---------- DATA TO USE

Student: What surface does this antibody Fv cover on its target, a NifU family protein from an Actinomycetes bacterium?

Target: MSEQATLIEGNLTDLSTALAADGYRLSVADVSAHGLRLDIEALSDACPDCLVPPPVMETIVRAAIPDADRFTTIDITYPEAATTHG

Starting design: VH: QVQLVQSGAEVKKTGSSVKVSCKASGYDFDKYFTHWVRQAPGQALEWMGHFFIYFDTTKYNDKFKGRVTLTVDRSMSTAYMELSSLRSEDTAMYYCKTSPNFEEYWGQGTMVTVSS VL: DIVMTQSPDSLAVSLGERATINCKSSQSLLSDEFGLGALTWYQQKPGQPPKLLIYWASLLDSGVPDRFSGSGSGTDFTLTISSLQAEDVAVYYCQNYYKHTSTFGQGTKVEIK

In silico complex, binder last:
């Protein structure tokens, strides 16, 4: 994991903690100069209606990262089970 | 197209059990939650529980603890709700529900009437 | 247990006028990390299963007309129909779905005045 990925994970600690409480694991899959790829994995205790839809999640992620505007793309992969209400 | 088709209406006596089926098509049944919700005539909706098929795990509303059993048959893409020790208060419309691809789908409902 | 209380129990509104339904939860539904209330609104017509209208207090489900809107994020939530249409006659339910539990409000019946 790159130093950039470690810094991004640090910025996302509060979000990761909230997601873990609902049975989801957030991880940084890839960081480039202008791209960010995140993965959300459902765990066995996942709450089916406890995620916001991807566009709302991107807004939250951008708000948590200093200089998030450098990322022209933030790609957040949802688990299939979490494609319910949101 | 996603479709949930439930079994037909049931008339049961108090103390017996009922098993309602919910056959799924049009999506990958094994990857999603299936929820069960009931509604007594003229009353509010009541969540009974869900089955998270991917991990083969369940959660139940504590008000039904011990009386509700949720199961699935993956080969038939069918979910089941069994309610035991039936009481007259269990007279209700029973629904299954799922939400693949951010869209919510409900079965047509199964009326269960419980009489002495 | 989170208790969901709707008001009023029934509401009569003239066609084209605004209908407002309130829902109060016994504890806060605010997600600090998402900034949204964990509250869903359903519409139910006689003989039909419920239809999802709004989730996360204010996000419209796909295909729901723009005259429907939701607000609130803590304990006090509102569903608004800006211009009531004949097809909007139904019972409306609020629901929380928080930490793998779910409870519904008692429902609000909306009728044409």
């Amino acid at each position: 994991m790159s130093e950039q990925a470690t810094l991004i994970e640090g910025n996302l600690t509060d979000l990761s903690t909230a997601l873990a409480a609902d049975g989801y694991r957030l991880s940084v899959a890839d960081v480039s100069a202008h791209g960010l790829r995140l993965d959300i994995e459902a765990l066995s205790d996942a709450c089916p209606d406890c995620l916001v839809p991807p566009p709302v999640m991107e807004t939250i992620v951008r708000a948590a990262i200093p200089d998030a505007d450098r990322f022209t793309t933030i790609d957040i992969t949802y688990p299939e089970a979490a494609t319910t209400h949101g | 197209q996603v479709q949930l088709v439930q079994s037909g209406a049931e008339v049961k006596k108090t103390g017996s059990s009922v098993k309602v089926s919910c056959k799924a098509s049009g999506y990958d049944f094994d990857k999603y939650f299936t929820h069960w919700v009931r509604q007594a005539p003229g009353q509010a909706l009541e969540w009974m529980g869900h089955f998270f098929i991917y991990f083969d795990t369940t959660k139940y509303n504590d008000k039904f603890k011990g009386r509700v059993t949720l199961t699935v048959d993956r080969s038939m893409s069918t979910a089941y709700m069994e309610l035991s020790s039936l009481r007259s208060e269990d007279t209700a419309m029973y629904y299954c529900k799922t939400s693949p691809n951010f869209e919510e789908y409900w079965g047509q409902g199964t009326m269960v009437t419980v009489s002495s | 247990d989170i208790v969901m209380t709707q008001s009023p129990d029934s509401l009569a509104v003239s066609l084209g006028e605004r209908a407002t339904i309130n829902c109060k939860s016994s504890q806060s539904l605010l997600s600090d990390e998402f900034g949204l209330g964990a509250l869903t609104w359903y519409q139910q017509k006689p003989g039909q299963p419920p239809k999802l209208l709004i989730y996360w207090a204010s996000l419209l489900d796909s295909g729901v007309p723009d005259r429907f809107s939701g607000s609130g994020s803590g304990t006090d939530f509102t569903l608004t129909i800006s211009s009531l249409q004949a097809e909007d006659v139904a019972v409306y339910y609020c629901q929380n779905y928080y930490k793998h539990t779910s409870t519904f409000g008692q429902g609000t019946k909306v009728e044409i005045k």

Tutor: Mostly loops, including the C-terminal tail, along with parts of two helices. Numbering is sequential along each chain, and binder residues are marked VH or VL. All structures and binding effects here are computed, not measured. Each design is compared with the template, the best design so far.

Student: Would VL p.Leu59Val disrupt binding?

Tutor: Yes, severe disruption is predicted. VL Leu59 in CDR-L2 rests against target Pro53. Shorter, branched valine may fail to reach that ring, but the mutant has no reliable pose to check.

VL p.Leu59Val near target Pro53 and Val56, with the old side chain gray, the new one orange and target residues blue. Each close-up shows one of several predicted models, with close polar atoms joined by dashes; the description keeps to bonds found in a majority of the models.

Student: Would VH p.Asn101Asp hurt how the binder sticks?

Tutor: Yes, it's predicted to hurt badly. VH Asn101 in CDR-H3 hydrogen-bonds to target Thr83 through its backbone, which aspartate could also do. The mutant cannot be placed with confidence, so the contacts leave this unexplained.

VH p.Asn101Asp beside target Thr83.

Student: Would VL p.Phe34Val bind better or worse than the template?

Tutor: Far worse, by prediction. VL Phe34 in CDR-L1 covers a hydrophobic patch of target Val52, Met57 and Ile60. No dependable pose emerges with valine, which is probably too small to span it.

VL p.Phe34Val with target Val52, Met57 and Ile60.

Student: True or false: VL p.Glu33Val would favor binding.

--------------------

Nothing but an exact copy of the lines from the start of the entries through the line containing "In silico complex, binder" belongs in the response.

[SOLUTION TO THIS EXERCISE]:
Student: What surface does this antibody Fv cover on its target, a NifU family protein from an Actinomycetes bacterium?

Target: MSEQATLIEGNLTDLSTALAADGYRLSVADVSAHGLRLDIEALSDACPDCLVPPPVMETIVRAAIPDADRFTTIDITYPEAATTHG

Starting design: VH: QVQLVQSGAEVKKTGSSVKVSCKASGYDFDKYFTHWVRQAPGQALEWMGHFFIYFDTTKYNDKFKGRVTLTVDRSMSTAYMELSSLRSEDTAMYYCKTSPNFEEYWGQGTMVTVSS VL: DIVMTQSPDSLAVSLGERATINCKSSQSLLSDEFGLGALTWYQQKPGQPPKLLIYWASLLDSGVPDRFSGSGSGTDFTLTISSLQAEDVAVYYCQNYYKHTSTFGQGTKVEIK

In silico complex, binder last:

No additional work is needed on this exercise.